White-rot fungi enzymes have also proven useful in the decolouration of synthetic dyes, far superior to prokaryotes (organisms with plant cells). They can oxidize (give oxygen to change the compound) a more diverse range of compounds in dry, acidic, and low nitrogen sites that do not support prokaryotic bacteria. Although bacteria may have the advantage in areas without oxygen. Even a nylon-degrading enzyme has been found in a certain white-rot fungus!
Safe disposal of military munitions waste is a large environmental problem. Not only does the detonation risk of explosives render them hazardous, but the constituent compounds, explosive and non-explosive, are also toxic and persistent in the environment. Explosive manufacturing, including “red water” created from by-products of TNT manufacturing and underground disposal sites, leading to contact with soil and groundwater. S.B Pointing in an article published in 2001 speaks of research showing that certain white-rot basidiomycetes (mushroom producing fungi) are capable of oxidative TNT attack suggesting the possibility of mineralization of explosives. Several white-rot fungi can transform TNT into DNTs. DNT is still highly toxic but white-rot fungi have been shown as capable of DNT degradation, and mineralization to CO2.

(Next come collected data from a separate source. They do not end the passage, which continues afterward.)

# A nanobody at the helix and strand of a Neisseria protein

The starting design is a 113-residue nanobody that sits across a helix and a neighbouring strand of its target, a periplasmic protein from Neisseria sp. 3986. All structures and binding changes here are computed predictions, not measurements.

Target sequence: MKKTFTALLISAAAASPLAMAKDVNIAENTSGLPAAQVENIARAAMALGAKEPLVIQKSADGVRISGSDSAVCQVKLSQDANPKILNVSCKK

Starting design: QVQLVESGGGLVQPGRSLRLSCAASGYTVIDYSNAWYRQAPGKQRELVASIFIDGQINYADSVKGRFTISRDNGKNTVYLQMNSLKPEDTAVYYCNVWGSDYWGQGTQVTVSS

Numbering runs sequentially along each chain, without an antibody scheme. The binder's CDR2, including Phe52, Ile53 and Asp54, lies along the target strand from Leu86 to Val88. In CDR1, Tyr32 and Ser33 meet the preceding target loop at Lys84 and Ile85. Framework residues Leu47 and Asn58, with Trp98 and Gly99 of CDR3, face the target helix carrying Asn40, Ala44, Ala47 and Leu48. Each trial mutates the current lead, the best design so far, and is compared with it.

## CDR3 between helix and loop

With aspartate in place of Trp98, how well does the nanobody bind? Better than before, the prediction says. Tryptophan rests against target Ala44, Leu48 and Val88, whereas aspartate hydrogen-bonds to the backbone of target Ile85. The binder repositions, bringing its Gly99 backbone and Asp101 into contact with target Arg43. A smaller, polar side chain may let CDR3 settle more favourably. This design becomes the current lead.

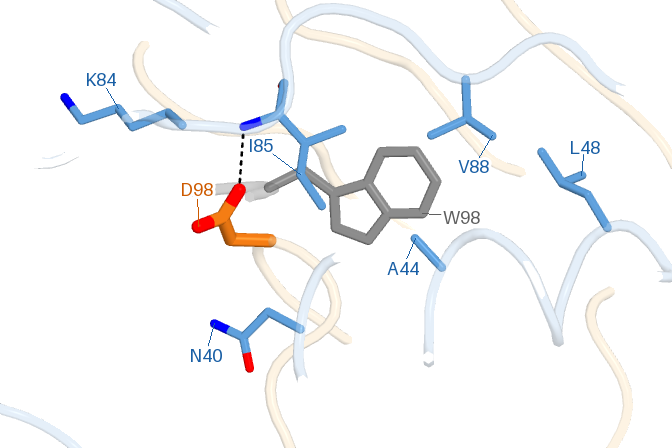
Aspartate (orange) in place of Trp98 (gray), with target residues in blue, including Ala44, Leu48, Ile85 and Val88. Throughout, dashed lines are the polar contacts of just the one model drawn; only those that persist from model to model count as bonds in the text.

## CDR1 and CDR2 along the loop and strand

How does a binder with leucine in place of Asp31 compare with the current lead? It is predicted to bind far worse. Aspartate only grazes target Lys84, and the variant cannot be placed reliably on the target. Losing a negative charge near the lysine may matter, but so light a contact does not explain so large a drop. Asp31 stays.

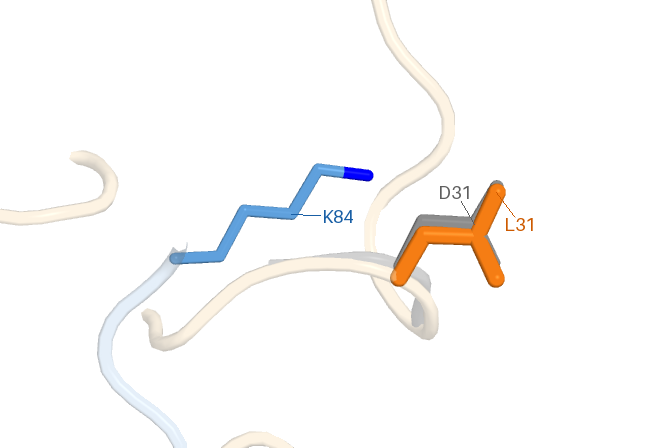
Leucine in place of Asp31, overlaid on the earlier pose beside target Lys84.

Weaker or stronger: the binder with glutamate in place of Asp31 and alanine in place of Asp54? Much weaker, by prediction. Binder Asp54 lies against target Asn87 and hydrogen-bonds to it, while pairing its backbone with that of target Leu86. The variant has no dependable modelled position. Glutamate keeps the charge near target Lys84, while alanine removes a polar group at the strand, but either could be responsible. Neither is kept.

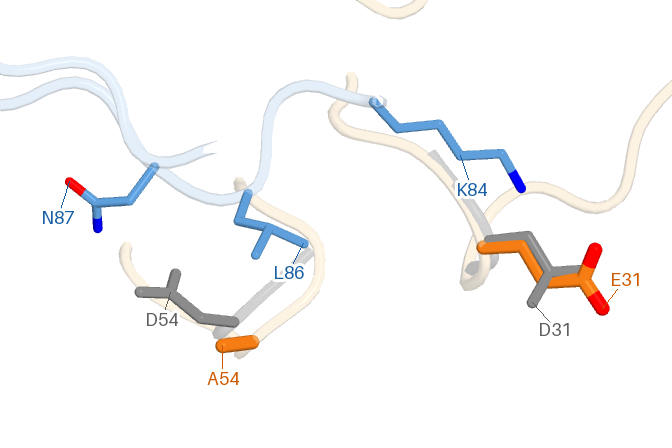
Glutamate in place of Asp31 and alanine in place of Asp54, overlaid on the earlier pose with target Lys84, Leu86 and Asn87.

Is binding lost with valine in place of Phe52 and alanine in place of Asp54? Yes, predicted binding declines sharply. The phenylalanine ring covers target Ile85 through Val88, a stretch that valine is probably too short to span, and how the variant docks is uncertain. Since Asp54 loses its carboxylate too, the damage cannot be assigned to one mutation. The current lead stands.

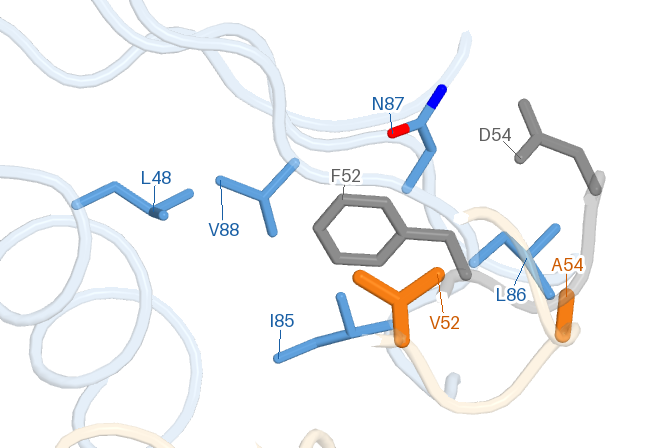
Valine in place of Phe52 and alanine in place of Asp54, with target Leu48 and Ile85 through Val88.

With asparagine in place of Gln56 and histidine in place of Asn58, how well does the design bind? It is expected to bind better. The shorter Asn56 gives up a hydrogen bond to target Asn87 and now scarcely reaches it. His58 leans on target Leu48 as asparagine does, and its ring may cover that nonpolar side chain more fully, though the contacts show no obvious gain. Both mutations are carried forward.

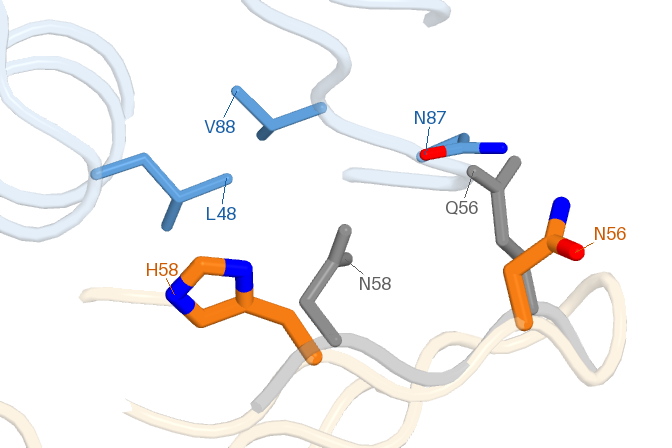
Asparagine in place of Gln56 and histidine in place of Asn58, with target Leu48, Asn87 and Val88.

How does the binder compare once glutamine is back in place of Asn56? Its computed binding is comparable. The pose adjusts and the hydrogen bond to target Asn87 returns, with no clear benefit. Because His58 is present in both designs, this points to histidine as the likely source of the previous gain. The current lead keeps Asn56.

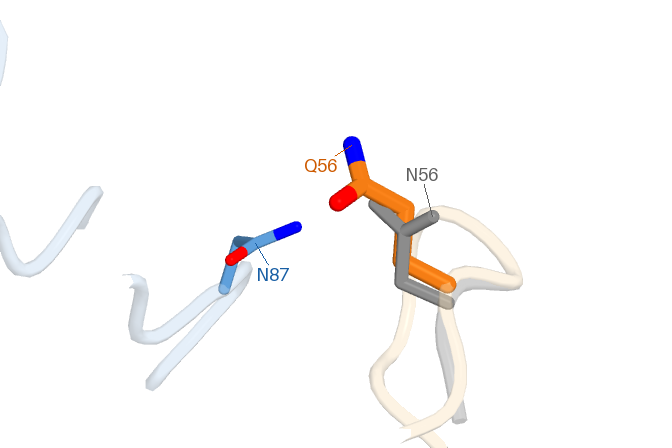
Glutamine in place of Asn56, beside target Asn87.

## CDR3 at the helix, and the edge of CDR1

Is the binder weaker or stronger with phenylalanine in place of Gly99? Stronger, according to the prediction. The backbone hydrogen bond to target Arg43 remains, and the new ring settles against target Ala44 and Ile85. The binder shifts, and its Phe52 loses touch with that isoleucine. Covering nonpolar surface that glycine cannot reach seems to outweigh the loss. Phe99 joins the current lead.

While removal of contaminants from soil using white-rot fungi has not been fully tested in the field, scientists are getting the ball rolling by studying these astonishing organisms and looking forward to creating solutions to reduce human-introduced pollutants. While bioremediation using prokaryote is an established practice, white-rot fungi have the potential to expand the range of substrate treated. In-lab testing looking for potential soil treatments is underway. Mother Nature cannot combat us on her own; we need to collectively push for greener practices in industries.
Mycoremediation and at Home Composting
Mycoremediation is not just for top scientists working on large projects! Anyone can do a small part to give back to our earth. Colonized straw or sawdust, like FORIJ grow kits after they are finished fruiting, can be added to the soil in your garden or compost. The mycelium will help the soil maintain moisture and reduce erosion. Another example of how you can exercise mycoremediation at home, aside from planting spent blocks in your garden beds, is to treat waste--such as those excreted by pets--with spent oyster blocks. Place dog or cat waste in a bucket with spent grow blocks to inoculate waste with mycelium, and when fully colonized you can place the contents of the bucket in a composting pile after the mycelium has worked its way through. Use this super nutritious, mycelium-packed compost to create nutrient-packed topsoil for the garden! It’s great for your fruits and veggies, as well as for the environment.
Pleurotus species (oyster mushrooms) are excellent to use as they are very robust and will grow on many different substrates. If you know of contaminants that will be present in the mycoremediation site, you can test the resilience of different species by mixing a small amount of the contaminant into an agar plate and attempting to grow the mycelium. When choosing a fungi species for your project make sure it is compatible with the substrate. Like humans, not all fungi like to eat the same things. You can find a more thorough guide to small-scale mycoremediation in ‘Organic Mushroom Farming and Mycoremediation’ by Tradd Cotter.
So, take a moment to thank fungi for being the unsung heroes, restoring balance to our beautiful Earth!
S.B. Pointing (2001) Feasibility of bioremediation by white-rot fungi. Applied Microbiology and Biotechnology 57:20-30.
- Cotter (2014) Organic Mushroom Farming and Mycoremediation.